È quanto emerge dall'inchiesta della Dda di Palermo che stamani ha
portato all'arresto di 13 persone con l'accusa di riciclaggio e usura. Le
manette sono scattate per Giuseppe Morreale, 59 anni, Angela Correra, 46
anni, Veronica Morreale, 26 anni, Antonino Carra, 47 anni, Giuseppe
Citarda, 39 anni, Antonino Di Maio, 62 anni, Carlo Fallucca, 47 anni,
Maurizio Tafuri, 47 anni, Giuseppe Vassallo, 63 anni, Rosario Napoli, 36
anni, tutti di Palermo. Ed ancora, Michele Maiorana, 59 anni, nato a
Trapani, Salvatore Ala, 75 anni, originario di Roma, Pietro Anzalone 46
anni, di Ventimiglia di Sicilia, nel palermitano.
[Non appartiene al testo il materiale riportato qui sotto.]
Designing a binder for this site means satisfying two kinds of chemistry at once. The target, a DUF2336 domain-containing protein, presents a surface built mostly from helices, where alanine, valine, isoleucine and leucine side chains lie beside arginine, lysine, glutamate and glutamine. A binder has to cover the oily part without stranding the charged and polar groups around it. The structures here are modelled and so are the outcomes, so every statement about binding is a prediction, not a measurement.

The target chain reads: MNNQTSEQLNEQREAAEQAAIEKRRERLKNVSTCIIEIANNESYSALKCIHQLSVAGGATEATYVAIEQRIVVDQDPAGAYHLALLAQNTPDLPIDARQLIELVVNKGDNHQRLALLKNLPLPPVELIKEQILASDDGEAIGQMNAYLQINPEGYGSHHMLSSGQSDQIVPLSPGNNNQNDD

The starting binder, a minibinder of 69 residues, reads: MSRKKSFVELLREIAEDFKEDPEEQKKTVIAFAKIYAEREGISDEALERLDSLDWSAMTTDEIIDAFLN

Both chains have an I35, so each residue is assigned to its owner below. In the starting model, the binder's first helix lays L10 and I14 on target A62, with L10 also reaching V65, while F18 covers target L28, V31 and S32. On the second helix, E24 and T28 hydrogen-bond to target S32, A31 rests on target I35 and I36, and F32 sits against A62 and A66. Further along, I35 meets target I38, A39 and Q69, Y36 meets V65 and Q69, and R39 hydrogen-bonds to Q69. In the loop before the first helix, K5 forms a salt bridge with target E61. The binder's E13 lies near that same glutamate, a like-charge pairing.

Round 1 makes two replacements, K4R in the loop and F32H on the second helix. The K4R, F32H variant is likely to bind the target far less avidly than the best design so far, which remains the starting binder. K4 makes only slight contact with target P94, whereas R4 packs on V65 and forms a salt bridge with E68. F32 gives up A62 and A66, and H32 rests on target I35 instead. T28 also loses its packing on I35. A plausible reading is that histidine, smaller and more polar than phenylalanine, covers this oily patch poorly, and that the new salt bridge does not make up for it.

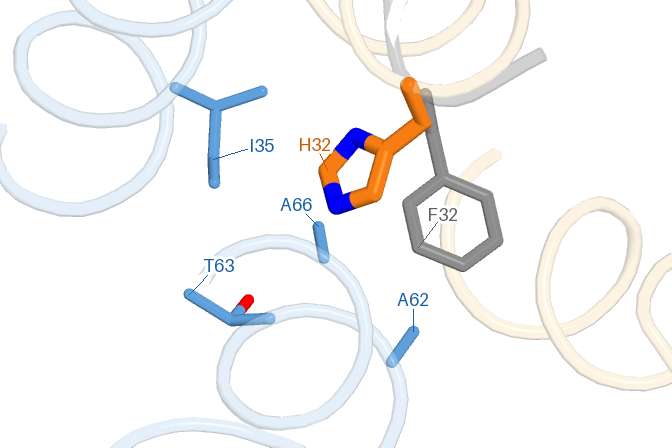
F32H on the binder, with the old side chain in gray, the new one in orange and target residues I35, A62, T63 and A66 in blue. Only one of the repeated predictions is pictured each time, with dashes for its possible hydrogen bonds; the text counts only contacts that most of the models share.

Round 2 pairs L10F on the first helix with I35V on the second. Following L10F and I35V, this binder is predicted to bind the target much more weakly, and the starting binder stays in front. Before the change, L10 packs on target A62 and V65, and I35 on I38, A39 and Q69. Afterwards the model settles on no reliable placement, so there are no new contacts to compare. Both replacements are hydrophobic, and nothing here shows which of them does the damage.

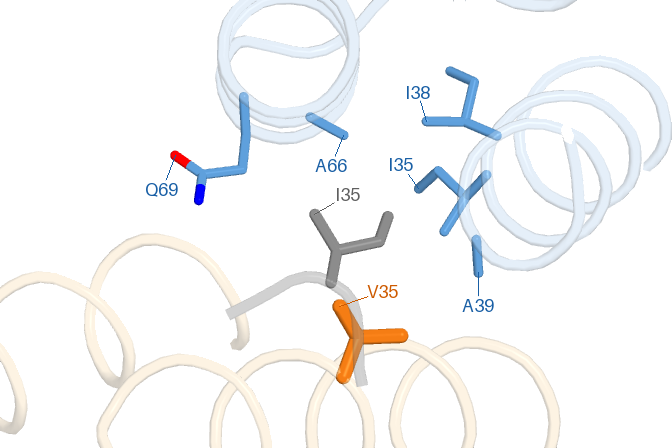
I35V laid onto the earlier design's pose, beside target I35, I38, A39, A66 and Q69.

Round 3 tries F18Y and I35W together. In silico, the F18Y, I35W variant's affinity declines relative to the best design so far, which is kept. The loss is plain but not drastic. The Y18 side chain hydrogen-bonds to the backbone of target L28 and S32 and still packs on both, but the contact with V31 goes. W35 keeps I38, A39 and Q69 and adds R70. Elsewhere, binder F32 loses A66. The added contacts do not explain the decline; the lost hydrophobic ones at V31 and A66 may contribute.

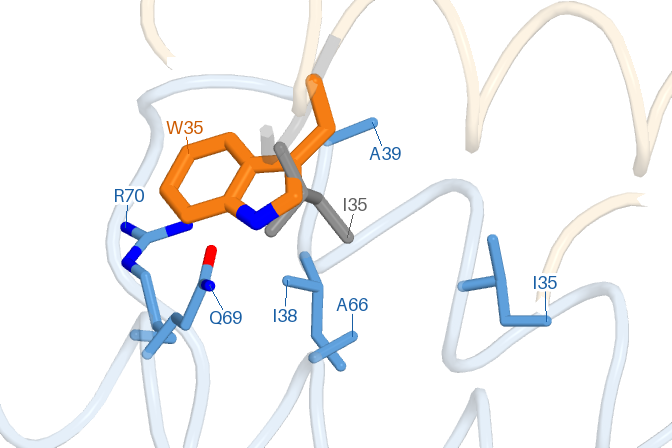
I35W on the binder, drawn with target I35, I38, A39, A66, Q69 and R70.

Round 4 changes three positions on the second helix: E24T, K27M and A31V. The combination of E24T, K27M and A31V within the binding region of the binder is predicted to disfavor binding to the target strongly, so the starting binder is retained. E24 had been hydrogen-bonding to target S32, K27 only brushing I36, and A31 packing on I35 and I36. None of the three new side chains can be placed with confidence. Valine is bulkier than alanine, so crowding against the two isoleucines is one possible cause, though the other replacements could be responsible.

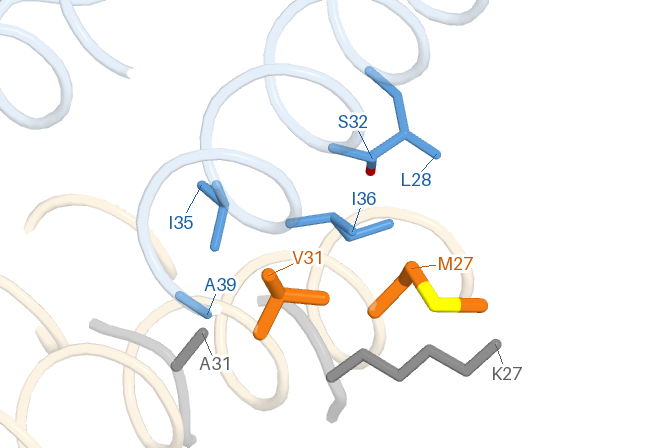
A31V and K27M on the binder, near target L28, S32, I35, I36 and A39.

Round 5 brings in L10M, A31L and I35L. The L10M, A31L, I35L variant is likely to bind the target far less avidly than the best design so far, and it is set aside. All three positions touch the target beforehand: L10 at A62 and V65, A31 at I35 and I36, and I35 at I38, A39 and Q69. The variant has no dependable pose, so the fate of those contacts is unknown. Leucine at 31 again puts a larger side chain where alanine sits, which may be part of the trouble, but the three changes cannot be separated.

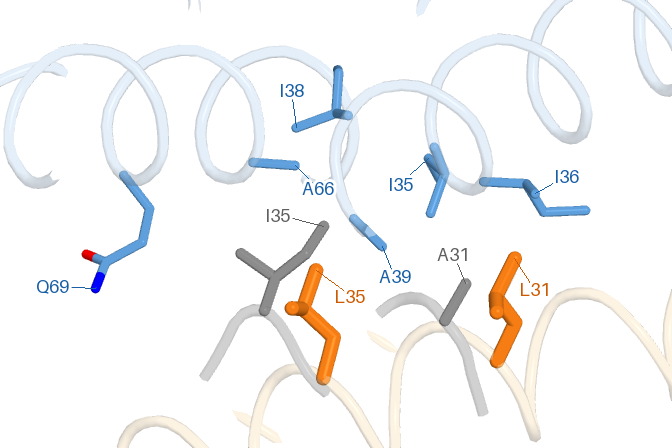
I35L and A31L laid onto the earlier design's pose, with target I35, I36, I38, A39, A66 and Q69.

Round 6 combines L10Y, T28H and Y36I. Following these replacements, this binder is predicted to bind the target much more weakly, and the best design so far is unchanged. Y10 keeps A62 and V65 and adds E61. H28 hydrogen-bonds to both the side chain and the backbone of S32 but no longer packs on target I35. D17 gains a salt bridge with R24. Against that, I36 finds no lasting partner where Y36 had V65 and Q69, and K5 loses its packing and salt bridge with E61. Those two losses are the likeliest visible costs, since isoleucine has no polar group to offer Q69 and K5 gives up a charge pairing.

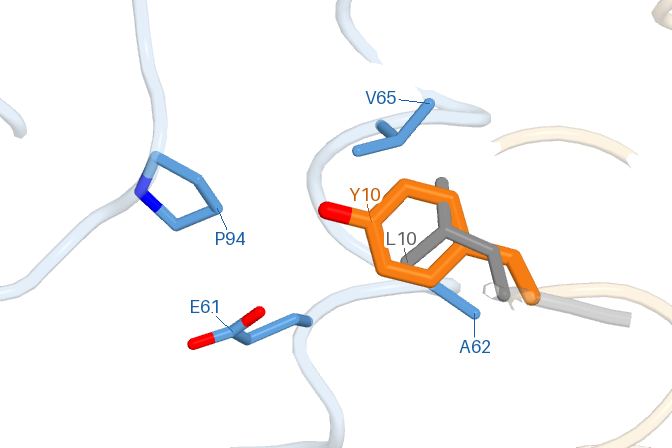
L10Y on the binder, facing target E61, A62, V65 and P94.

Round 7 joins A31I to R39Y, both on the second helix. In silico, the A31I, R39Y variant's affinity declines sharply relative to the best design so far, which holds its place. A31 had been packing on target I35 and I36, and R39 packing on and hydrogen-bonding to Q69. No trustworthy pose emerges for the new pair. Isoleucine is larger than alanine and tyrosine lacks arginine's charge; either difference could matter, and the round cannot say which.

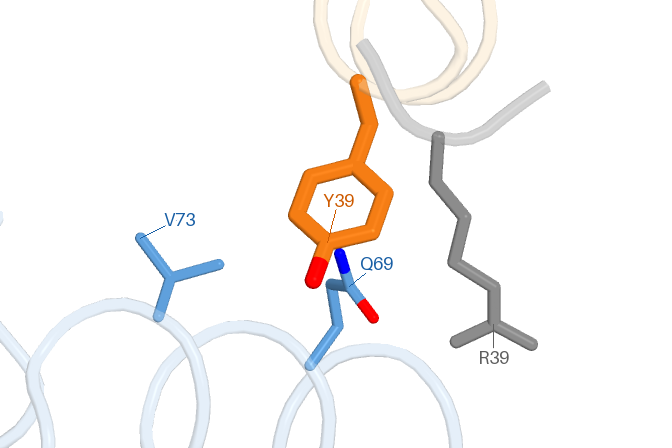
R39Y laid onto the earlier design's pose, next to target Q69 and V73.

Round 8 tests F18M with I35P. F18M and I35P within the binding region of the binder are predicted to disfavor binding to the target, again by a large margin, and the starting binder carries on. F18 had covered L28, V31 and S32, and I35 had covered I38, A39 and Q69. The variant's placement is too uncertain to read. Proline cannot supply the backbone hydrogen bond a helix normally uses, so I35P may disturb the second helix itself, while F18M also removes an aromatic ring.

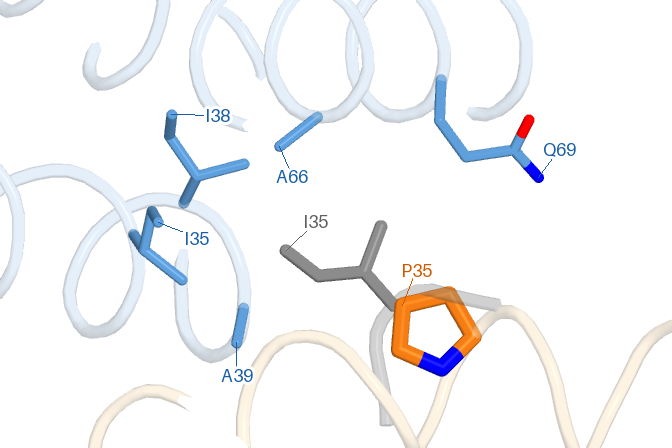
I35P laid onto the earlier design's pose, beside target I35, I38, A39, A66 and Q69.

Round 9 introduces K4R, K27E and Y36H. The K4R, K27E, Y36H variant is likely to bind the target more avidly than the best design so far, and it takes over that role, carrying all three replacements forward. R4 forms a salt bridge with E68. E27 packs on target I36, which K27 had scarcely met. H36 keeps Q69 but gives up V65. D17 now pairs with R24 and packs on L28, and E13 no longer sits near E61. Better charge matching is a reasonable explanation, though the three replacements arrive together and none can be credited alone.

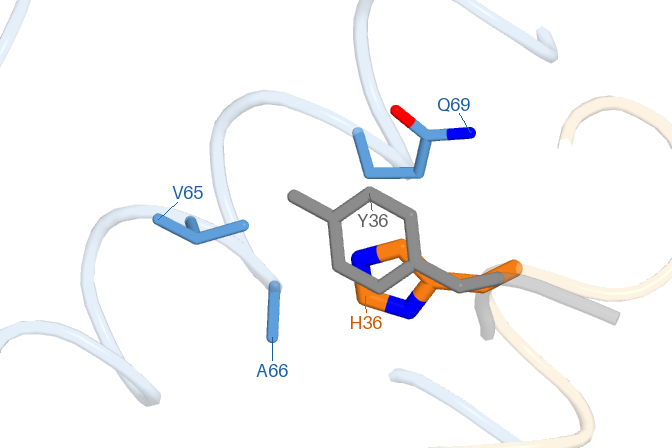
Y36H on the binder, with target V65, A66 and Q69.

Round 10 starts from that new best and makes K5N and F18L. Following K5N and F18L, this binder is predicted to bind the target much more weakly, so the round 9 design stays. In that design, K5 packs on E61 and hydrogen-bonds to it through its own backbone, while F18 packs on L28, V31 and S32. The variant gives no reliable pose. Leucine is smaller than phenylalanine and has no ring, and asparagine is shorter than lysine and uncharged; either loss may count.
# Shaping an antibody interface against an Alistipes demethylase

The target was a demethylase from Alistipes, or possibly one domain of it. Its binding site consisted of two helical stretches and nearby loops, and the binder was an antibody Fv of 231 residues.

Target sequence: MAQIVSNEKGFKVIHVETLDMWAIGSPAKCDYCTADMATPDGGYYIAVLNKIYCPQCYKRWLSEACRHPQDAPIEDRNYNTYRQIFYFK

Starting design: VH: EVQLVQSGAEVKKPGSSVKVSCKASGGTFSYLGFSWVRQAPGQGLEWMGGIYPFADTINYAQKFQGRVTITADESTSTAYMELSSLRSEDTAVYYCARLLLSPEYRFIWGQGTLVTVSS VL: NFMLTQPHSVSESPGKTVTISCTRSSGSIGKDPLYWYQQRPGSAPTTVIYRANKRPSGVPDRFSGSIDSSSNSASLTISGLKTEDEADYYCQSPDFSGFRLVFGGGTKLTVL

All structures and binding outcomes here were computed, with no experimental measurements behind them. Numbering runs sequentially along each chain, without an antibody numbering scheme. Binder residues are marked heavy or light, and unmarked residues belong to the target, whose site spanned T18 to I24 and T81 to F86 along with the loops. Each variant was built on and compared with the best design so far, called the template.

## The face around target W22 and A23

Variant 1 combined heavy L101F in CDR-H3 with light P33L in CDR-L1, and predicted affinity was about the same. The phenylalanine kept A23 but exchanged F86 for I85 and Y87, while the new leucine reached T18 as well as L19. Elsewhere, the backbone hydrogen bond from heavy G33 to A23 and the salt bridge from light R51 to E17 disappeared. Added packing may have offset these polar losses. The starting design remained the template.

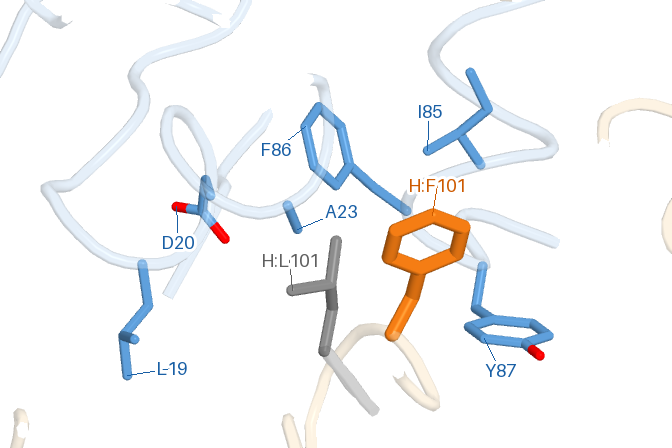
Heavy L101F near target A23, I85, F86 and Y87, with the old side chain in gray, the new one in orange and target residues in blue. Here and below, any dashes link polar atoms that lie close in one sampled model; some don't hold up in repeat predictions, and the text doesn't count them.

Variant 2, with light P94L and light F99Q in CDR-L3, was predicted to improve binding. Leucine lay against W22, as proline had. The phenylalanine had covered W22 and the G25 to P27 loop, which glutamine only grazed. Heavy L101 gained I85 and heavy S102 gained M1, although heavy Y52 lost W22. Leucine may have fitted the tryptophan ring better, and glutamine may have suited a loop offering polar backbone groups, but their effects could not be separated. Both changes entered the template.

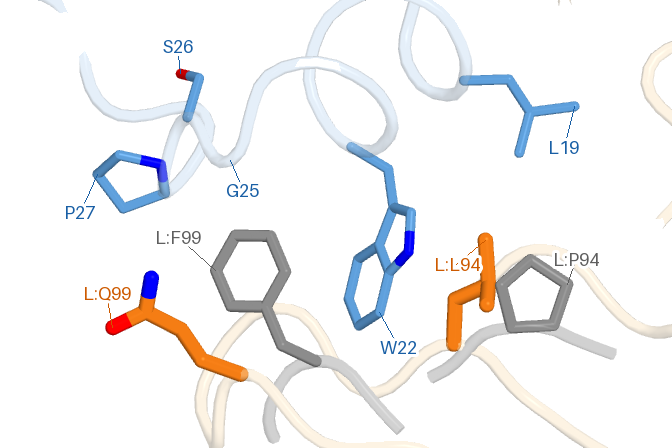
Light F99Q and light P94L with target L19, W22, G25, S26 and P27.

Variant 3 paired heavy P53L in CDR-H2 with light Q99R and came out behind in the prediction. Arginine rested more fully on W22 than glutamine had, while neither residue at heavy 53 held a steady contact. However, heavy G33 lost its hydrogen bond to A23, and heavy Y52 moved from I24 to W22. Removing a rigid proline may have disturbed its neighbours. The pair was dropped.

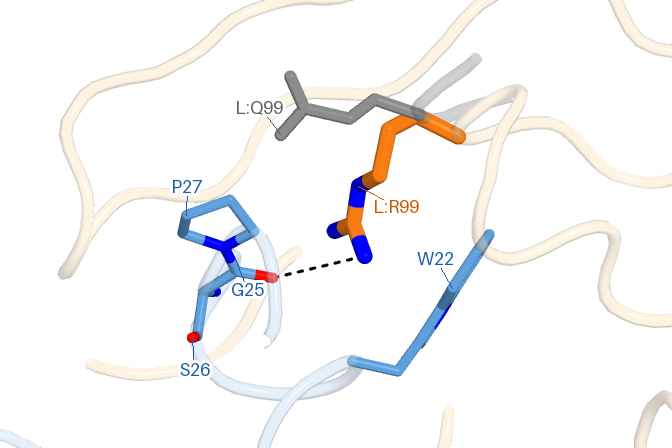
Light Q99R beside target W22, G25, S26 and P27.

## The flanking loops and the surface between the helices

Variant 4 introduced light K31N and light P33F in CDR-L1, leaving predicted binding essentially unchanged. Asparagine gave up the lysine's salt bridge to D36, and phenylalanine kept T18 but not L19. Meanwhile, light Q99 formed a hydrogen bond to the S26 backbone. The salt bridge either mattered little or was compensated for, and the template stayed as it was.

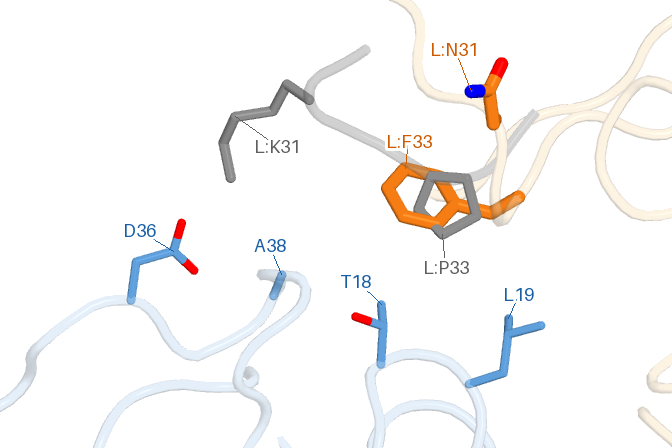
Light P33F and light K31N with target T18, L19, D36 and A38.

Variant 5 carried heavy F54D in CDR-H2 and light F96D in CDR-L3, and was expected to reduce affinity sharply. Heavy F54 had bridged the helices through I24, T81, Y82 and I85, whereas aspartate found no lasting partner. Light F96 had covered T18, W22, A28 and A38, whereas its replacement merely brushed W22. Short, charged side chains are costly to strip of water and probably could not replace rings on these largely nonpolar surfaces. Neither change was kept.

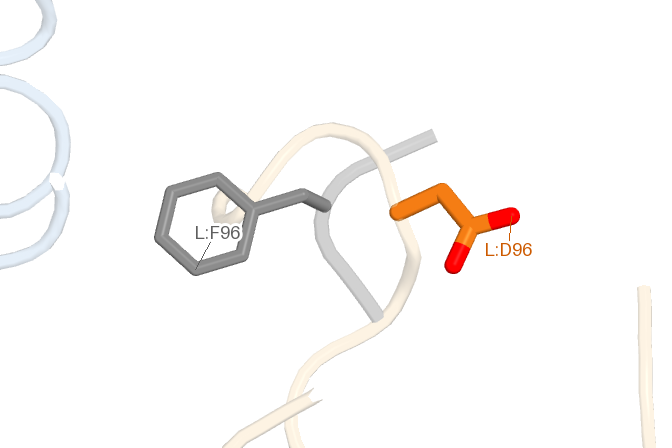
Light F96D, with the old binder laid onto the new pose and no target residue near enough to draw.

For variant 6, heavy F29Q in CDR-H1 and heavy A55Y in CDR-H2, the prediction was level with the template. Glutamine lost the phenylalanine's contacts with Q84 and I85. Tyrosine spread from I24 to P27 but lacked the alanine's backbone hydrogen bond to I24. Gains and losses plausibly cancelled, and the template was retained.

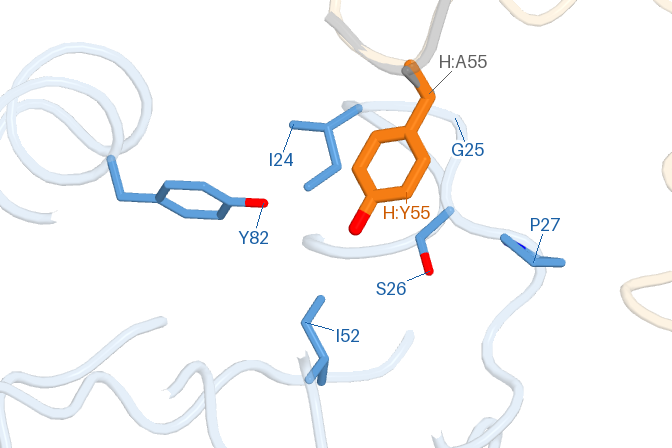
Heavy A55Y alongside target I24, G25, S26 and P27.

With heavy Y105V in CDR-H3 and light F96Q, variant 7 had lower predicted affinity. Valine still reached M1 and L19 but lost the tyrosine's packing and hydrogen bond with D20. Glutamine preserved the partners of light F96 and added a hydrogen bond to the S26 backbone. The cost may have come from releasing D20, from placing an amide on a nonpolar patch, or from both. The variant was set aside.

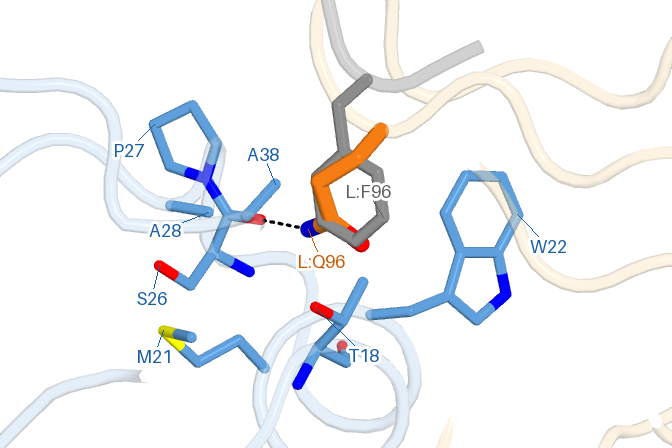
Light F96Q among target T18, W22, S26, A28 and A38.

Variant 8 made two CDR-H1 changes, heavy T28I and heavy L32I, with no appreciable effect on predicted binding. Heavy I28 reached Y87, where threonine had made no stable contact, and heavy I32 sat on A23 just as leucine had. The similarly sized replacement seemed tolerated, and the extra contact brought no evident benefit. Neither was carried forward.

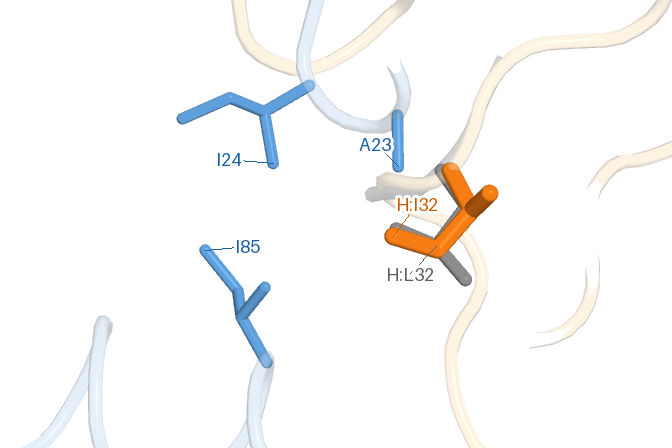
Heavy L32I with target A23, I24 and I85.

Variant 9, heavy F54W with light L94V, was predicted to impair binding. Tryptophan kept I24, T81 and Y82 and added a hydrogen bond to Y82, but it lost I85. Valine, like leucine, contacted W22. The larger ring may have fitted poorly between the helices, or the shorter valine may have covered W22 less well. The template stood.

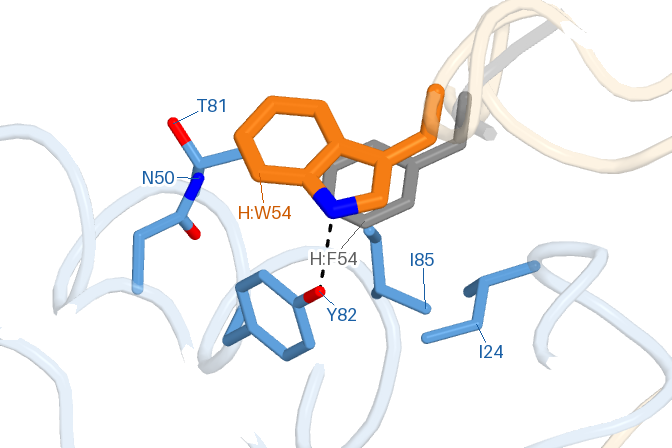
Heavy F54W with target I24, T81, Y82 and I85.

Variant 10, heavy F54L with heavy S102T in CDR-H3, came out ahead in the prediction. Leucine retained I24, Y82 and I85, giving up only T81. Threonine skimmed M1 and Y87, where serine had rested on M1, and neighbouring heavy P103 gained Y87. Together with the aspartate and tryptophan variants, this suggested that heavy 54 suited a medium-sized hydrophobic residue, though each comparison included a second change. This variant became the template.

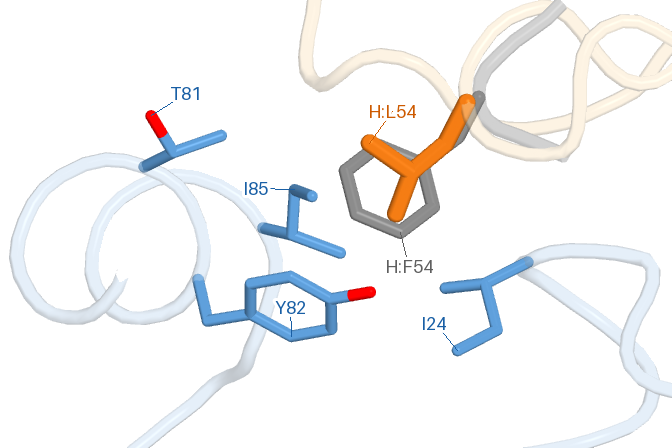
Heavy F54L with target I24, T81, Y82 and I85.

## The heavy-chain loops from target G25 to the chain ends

L'indagine è coordinata dal procuratore aggiunto Giuseppe Pignatone e dai
sostituti Maurizio De Lucia e Gino Cartosio. Dagli accertamenti svolti,
risulta che un gruppo, vicino al boss Nicola Mandalà, già detenuto per
mafia e accusato di avere gestito negli ultimi anni la latitanza di
Provenzano fra cui anche il viaggio a Marsiglia del padrino, negli ultimi anni
avrebbe riciclato denaro sporco nella sala da gioco con la complicità di
alcuni dipendenti del casinò che sono indagati.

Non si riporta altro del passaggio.